Characterization of Involutions of SP(2n,k)

Abstract

In this thesis, we discuss the relationship between involutions of the two matrix groups SL(2n,k) and SP(2n,k). Involutions determine symmetric spaces hence a complete classification of involutions of both SL(n,k) and SP(2n,k) will in turn classify the symmetric spaces coming from these involutions. We begin by giving a complete classification of involutions of the group SL(n,k) over the algebraically closed fields, the real numbers, the rational numbers, and the finite fields. As a method of classifying a particular type of involution of SL(n,k) we focus on how they may be obtained from a non-degenerate symmetric or skew-symmetric bilinear form. With the classification of involutions of SL(n,k) in hand we focus our attention on the subgroup SP(2n,k) of SL(2n,k). We first show that all involutions of SP(2n,k) are the restriction of an involution of SL(2n,k) to SP(2n,k).
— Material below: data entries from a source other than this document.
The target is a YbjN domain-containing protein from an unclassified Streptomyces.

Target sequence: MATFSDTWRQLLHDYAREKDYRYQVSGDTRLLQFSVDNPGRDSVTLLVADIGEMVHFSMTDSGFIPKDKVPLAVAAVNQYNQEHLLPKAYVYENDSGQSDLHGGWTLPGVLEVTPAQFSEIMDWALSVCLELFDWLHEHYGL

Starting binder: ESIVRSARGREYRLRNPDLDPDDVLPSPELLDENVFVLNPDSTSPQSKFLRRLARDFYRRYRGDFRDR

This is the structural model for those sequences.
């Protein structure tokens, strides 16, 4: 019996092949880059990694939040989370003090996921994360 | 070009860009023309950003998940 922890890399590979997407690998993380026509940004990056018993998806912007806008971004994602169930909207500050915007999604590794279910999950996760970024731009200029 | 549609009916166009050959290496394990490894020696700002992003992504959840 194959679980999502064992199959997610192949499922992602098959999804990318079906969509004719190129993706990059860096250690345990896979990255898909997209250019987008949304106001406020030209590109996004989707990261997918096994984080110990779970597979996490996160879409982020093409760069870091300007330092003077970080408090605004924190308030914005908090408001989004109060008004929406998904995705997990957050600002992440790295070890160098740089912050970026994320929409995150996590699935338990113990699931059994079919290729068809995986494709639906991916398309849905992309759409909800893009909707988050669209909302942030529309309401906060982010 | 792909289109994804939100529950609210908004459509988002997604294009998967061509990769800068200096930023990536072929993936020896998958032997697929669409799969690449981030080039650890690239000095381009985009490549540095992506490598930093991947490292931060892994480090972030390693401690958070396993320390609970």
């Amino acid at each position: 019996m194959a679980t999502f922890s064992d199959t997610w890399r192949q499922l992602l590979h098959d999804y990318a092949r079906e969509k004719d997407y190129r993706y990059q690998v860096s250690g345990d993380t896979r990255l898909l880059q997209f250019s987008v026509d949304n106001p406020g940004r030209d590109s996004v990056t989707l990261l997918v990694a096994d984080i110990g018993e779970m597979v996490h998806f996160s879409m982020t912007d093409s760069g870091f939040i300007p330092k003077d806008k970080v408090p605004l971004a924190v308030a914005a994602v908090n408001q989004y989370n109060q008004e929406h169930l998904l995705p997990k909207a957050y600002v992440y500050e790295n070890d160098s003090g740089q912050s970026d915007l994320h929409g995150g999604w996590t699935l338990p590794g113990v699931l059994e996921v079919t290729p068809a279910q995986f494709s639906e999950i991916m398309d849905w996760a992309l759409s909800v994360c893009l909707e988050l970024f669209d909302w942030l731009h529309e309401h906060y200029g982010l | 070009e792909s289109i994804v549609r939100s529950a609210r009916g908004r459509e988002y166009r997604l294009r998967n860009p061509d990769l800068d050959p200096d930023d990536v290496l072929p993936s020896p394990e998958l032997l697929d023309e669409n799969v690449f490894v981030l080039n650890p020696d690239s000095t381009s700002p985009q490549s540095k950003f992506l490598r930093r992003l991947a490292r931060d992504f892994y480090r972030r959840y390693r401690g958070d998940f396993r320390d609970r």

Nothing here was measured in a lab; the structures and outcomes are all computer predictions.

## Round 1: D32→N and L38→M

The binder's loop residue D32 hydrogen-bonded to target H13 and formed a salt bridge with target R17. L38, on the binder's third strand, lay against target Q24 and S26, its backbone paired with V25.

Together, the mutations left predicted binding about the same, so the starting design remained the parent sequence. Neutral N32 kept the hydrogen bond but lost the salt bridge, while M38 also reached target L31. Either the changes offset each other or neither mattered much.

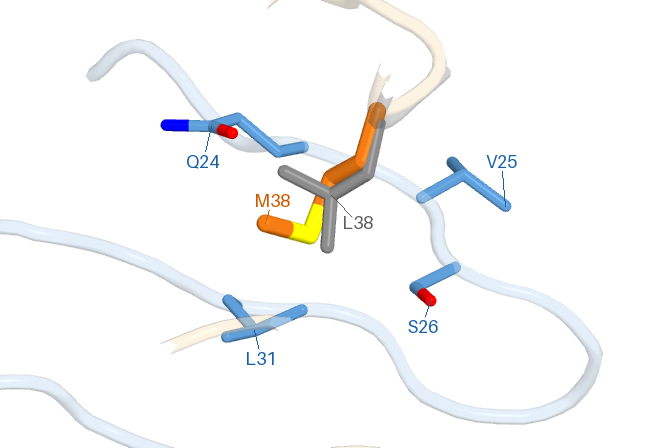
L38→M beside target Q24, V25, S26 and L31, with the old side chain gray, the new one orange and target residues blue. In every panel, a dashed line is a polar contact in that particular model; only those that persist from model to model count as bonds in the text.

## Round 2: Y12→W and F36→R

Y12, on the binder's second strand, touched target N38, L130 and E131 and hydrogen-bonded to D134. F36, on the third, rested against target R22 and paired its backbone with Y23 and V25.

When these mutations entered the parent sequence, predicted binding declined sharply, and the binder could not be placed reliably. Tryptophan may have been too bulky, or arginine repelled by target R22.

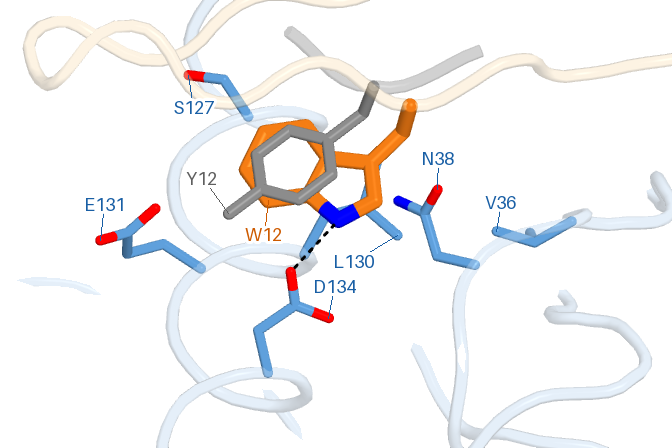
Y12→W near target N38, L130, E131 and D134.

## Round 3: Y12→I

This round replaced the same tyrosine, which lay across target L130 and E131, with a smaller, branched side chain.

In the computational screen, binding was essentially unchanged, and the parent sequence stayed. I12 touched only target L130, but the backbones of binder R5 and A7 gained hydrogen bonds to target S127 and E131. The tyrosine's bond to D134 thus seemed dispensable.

We determine that an automorphism theta=Inn_A leaves SP(2n,k) invariant if and only if A=pM for some p in k bar and M in SP(2n,k). Next we give specific criteria to characterize which involutions of SL(2n,k) remain involutions when restricted to SP(2n,k). Lastly, we determine that if two involutions of SP(2n,k) are isomorphic under SP(2n,k) then they are isomorphic under SL(2n,k).